Nowhere is that more obvious than in the letters during the early 1970s, discussing the sonnet sequences that were to be published in The Dolphin. In these he took the confessional mode of the earlier poems further, not only describing his final absconding from his marriage to Hardwick, but quoting from her private letters to him and, where it suited his poems, altering them.
They represented the major moral crisis of his poetic career; and yet the only person for whom they don’t seem to have been a major moral crisis was the poet. He was presented with a choice between kindness to someone to whom he had done terrible harm, and his reputation as a poet, and he chose the latter unhesitatingly.

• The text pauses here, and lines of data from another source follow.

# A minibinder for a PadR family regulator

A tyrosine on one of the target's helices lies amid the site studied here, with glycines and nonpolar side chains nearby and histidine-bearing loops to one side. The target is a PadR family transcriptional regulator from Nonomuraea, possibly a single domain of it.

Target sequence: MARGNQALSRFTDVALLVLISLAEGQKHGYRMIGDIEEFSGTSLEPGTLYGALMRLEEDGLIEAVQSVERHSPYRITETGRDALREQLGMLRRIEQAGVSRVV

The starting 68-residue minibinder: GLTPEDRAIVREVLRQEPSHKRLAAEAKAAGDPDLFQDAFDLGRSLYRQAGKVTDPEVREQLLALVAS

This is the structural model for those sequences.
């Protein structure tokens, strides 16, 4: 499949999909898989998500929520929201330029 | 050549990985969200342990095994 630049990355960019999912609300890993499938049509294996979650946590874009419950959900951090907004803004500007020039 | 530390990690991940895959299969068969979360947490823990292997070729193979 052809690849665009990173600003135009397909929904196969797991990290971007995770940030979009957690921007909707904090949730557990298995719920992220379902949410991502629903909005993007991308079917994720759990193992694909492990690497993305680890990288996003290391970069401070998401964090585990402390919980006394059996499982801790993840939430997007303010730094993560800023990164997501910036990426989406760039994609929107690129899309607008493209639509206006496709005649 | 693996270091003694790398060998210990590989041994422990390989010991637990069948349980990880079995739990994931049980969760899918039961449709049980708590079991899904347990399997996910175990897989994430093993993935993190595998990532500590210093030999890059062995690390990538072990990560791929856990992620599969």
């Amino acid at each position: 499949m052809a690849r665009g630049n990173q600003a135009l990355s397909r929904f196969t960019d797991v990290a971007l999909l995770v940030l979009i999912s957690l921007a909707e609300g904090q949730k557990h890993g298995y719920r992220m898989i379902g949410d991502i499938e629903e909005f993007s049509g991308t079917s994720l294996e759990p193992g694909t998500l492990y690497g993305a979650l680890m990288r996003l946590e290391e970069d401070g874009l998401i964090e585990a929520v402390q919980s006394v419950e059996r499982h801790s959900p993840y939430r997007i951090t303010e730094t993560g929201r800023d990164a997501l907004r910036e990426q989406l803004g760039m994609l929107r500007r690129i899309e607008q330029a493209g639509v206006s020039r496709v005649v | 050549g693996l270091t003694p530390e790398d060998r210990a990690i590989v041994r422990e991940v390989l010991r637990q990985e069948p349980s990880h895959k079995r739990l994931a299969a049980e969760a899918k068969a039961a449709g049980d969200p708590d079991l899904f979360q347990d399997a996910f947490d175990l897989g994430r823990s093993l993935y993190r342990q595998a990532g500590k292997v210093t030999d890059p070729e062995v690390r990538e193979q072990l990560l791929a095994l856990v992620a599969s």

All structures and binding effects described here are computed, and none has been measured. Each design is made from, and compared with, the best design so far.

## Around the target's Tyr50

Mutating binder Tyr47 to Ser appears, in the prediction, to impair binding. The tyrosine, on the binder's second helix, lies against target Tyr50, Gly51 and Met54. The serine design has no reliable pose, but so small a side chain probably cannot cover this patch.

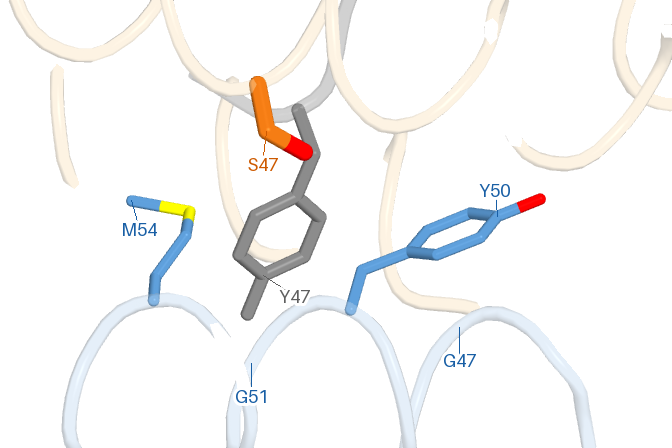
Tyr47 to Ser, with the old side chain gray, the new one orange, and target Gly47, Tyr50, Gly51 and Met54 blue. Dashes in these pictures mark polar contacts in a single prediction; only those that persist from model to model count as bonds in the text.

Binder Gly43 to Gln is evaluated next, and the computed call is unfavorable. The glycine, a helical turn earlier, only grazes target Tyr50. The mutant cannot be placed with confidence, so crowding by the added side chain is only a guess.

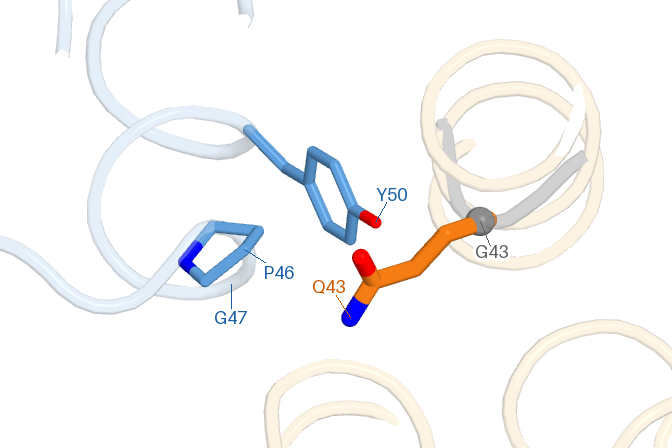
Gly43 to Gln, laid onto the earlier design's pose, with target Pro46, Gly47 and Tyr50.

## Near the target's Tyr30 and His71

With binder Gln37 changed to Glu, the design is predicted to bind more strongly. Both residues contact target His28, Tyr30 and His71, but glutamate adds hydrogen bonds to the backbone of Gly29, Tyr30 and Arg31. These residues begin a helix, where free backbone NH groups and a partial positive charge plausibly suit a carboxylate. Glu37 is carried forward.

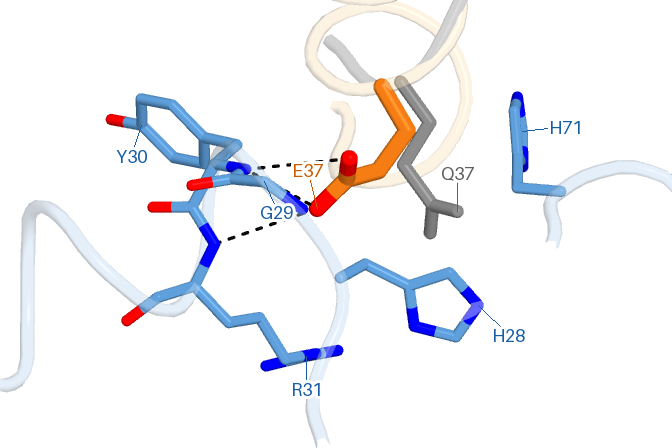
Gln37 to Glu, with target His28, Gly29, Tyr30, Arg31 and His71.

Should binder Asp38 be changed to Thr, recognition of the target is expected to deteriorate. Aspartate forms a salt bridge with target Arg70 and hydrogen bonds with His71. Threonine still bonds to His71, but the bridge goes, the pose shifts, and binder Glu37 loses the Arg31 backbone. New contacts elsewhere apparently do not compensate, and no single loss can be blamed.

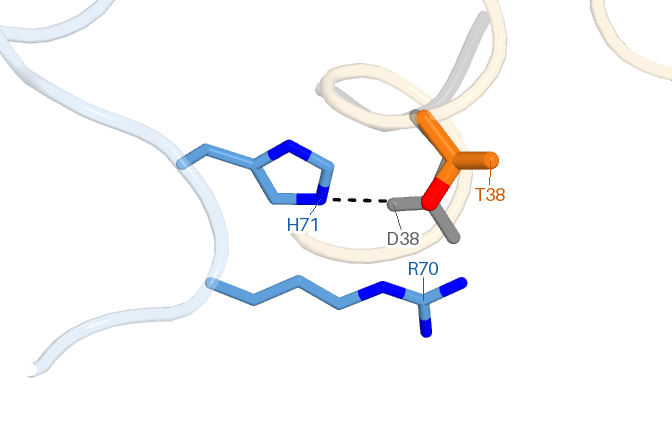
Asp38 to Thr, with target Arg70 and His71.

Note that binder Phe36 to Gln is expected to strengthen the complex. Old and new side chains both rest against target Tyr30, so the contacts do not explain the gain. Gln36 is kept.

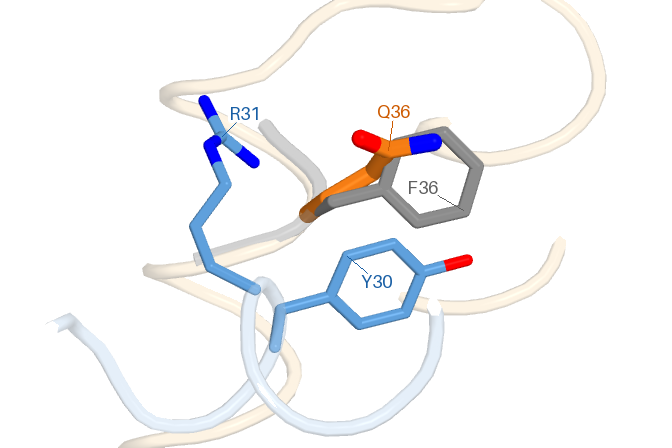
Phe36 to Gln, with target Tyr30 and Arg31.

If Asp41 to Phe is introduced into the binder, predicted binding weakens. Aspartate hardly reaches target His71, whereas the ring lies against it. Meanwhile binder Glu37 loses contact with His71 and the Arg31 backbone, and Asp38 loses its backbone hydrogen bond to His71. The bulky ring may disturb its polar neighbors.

He was bloody determined not just to write, but to publish that book. He sent copies of the manuscript to Bishop and a couple of others (though not, apparently, to Hardwick). When they wrote back Bishop most famously and most forcefully — to tell him that he simply could not publish these poems, he wriggled. He’d argue that the artistic form of his book demanded them; that writing but not publishing would be unbearable to him; and if all else failed, claimed one of his correspondents, ‘He said, “All right, I won’t print that one,” but he pretended I’d got the pagination wrong and so it was another poem.’ As an adolescent, besotted with Lowell, I remember thinking there was something heroic about the wreckage he produced in the name of art; that his greatness as a poet outweighed other moral considerations. That was a very teenage view. It was one Lowell himself never grew out of. In his letters the self-exculpation and special pleading — rhetorically effective in the poems — are naked, and he seems nothing short of monstrous. In a letter to Blair Clark, he at once presents what he has done as a consequence of his nature (i.e. something for which he can’t be held truly responsible), and asks to be pitied for the results: ‘I increasingly fear the blood I’ll have to pay for what I have done, for being me [my italics].’ It sends you back to those late poems spoilt, self-pitying, bogus — with a jaundiced eye. ‘I have ... plotted perhaps too freely with my life,/ Not avoiding injury to others,/ Not avoiding injury to myself — / To ask compassion ...’ Quite so. What a phoney. What a dogshithead. ‘Art just isn’t worth that much,’ wrote Bishop in anguished italics. She was right.